▸ WORK REQUEST: If a line below contains the string "hydrogen", copy it out.

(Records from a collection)
_ _ _ _ _ _ _

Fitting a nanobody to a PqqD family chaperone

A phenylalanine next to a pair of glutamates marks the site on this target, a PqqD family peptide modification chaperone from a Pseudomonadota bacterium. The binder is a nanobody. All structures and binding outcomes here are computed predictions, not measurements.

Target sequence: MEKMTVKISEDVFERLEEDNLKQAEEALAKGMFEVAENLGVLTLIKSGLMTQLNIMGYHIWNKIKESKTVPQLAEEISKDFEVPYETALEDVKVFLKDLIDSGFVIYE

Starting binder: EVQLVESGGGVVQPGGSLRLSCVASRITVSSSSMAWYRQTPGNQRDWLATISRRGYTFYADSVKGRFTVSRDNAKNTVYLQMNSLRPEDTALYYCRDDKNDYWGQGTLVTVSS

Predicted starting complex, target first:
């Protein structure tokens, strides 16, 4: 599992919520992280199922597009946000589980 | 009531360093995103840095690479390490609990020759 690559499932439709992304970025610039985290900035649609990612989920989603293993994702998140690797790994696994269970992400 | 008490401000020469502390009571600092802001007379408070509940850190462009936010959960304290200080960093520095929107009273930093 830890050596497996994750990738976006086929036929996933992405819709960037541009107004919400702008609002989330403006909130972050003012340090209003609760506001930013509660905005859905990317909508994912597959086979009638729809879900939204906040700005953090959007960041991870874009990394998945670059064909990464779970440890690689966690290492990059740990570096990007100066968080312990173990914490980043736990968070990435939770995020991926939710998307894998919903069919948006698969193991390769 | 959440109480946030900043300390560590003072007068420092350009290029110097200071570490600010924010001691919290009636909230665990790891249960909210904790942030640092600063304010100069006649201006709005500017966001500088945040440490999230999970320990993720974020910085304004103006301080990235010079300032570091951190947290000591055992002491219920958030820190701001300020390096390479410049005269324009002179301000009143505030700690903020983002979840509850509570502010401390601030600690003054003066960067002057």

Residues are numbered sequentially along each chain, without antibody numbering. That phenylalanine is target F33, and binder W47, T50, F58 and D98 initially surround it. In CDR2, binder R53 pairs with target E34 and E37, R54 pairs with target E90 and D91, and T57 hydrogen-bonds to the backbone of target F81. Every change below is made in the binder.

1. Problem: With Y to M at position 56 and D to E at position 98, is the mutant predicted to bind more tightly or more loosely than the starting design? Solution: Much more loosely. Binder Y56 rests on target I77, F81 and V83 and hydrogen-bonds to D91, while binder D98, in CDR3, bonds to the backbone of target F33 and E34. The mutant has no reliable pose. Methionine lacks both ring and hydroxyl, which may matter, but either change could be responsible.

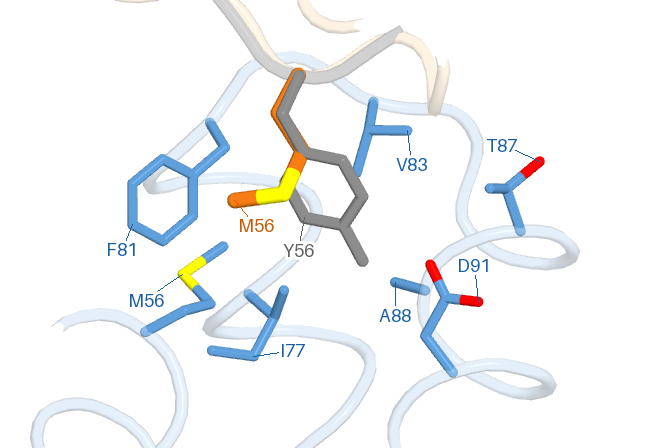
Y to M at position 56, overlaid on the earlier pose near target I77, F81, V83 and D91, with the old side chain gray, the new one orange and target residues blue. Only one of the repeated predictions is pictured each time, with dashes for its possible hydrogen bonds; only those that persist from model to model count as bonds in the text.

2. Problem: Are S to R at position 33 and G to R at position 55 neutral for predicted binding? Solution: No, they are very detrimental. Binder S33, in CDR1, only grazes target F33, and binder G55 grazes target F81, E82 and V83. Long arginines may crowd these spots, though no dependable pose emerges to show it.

_ _ _ _ _ _ _

▸ TASK RESULT:
Residues are numbered sequentially along each chain, without antibody numbering. That phenylalanine is target F33, and binder W47, T50, F58 and D98 initially surround it. In CDR2, binder R53 pairs with target E34 and E37, R54 pairs with target E90 and D91, and T57 hydrogen-bonds to the backbone of target F81. Every change below is made in the binder.
1. Problem: With Y to M at position 56 and D to E at position 98, is the mutant predicted to bind more tightly or more loosely than the starting design? Solution: Much more loosely. Binder Y56 rests on target I77, F81 and V83 and hydrogen-bonds to D91, while binder D98, in CDR3, bonds to the backbone of target F33 and E34. The mutant has no reliable pose. Methionine lacks both ring and hydroxyl, which may matter, but either change could be responsible.
Y to M at position 56, overlaid on the earlier pose near target I77, F81, V83 and D91, with the old side chain gray, the new one orange and target residues blue. Only one of the repeated predictions is pictured each time, with dashes for its possible hydrogen bonds; only those that persist from model to model count as bonds in the text.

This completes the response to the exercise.